A jubilant Dubai hopes that hosting the world’s five-yearly trade fair in 2020 will draw new investment to an economy still recovering from a debt crisis that required a bailout by Abu Dhabi.
The United Arab Emirates city state saw off competition from Brazil, Russia and Turkey on Wednesday to win the right to host Expo 2020.
It expects the prize will give a welcome boost to an already reviving tourism- and property-based economy.
The government projects the six-month fair will stimulate 25 billion dirhams ($A8 billion) in additional investment and 277,000 new jobs.
It forecasts a boost to gross domestic product of more than 140 billion dirhams, equivalent to around 44 per cent of the 2012 total.
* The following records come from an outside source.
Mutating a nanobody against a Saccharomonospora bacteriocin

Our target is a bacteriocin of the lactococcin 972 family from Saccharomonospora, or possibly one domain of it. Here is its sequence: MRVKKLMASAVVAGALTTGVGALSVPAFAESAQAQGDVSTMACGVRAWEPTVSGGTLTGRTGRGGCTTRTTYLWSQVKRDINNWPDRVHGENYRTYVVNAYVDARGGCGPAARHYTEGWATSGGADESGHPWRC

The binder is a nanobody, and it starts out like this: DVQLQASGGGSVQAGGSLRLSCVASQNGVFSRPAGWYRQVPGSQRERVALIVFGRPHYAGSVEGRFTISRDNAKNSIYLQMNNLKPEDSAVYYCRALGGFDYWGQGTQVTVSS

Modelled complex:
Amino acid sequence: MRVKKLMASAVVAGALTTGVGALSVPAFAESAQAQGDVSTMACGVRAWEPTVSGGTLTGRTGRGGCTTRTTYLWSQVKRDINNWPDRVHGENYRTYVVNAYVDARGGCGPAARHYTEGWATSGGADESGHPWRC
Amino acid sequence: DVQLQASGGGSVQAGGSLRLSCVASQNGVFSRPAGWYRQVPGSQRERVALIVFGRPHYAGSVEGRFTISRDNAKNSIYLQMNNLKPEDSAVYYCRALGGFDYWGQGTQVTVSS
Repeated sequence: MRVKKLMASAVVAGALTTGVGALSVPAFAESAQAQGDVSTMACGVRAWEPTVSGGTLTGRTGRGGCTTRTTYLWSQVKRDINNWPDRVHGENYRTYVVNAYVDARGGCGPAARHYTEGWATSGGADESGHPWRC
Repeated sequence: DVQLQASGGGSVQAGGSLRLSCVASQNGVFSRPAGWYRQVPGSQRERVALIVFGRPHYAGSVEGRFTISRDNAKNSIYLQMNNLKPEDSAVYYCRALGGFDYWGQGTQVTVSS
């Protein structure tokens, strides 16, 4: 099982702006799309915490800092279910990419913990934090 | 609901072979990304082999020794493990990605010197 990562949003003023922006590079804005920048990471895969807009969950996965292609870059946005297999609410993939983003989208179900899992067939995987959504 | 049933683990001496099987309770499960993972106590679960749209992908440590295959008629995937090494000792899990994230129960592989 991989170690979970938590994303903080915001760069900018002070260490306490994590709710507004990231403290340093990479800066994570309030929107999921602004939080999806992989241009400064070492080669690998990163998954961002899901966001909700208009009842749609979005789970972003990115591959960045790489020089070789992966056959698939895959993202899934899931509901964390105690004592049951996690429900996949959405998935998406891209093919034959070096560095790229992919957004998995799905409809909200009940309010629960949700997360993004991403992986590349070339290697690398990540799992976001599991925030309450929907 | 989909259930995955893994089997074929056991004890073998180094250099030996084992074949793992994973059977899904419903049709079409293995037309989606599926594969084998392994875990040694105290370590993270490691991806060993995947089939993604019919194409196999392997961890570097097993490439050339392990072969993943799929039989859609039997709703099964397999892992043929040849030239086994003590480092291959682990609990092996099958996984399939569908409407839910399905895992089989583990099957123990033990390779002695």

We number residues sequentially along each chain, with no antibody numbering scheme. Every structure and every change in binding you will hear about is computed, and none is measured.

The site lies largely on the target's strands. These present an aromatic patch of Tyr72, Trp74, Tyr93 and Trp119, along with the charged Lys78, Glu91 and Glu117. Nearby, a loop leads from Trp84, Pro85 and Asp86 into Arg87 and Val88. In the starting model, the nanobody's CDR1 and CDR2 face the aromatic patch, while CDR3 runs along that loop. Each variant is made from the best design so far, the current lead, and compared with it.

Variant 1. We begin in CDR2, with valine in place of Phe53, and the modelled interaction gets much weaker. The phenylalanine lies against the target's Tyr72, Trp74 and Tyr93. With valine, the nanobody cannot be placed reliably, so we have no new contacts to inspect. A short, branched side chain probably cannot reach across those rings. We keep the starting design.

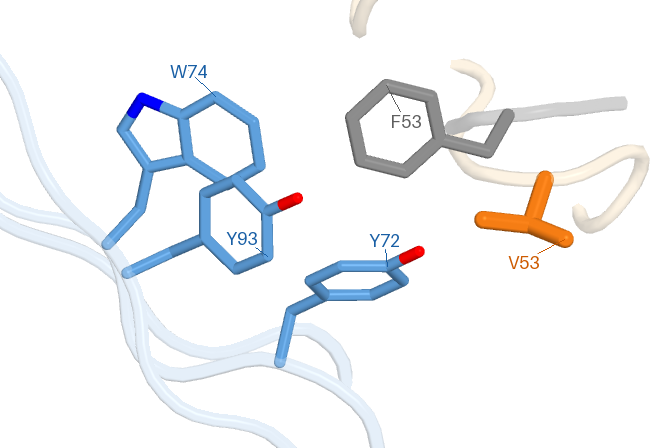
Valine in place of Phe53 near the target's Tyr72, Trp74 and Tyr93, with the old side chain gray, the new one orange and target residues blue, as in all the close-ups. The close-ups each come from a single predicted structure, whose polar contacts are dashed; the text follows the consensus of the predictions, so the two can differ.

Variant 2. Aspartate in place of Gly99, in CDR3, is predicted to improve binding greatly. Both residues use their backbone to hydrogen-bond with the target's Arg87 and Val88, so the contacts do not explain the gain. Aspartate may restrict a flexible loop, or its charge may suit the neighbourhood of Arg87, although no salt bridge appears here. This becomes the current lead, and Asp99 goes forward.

Deutsche Bank said Dubai needs some $US43 billion ($A48 billion) to upgrade its infrastructure, the bulk of which would go into expanding hotels and other leisure facilities, with some $US10 billion more for transport infrastructure.
“The successful Expo bid should act as a catalyst to wider investment growth in Dubai, largely aimed at increasing the capacity of the economy,” said Monica Malik, chief economist at EFG Hermes Emirates investment bank.
Although much of the investment earmarked for the fair was already part of a master development plan, Vision 2020, the win “will add to Dubai’s confidence and fast track implementation”, she said.
GDP growth is now expected to increase to between 5.5 per cent and six per cent in 2014, compared with 4.9 per cent in the first half of this year.
Dubai’s economy, which unlike all other Gulf states has no oil revenues to depend on, grew 2.8 per cent in 2010, 3.7 per cent in 2011, and 4.4 per cent in 2012, as its core sectors recovered following the 2008 crisis.
The once-battered property market, which shed more than half of its peak value following the crisis, has bounced into recovery over the past year, and rents have also surged.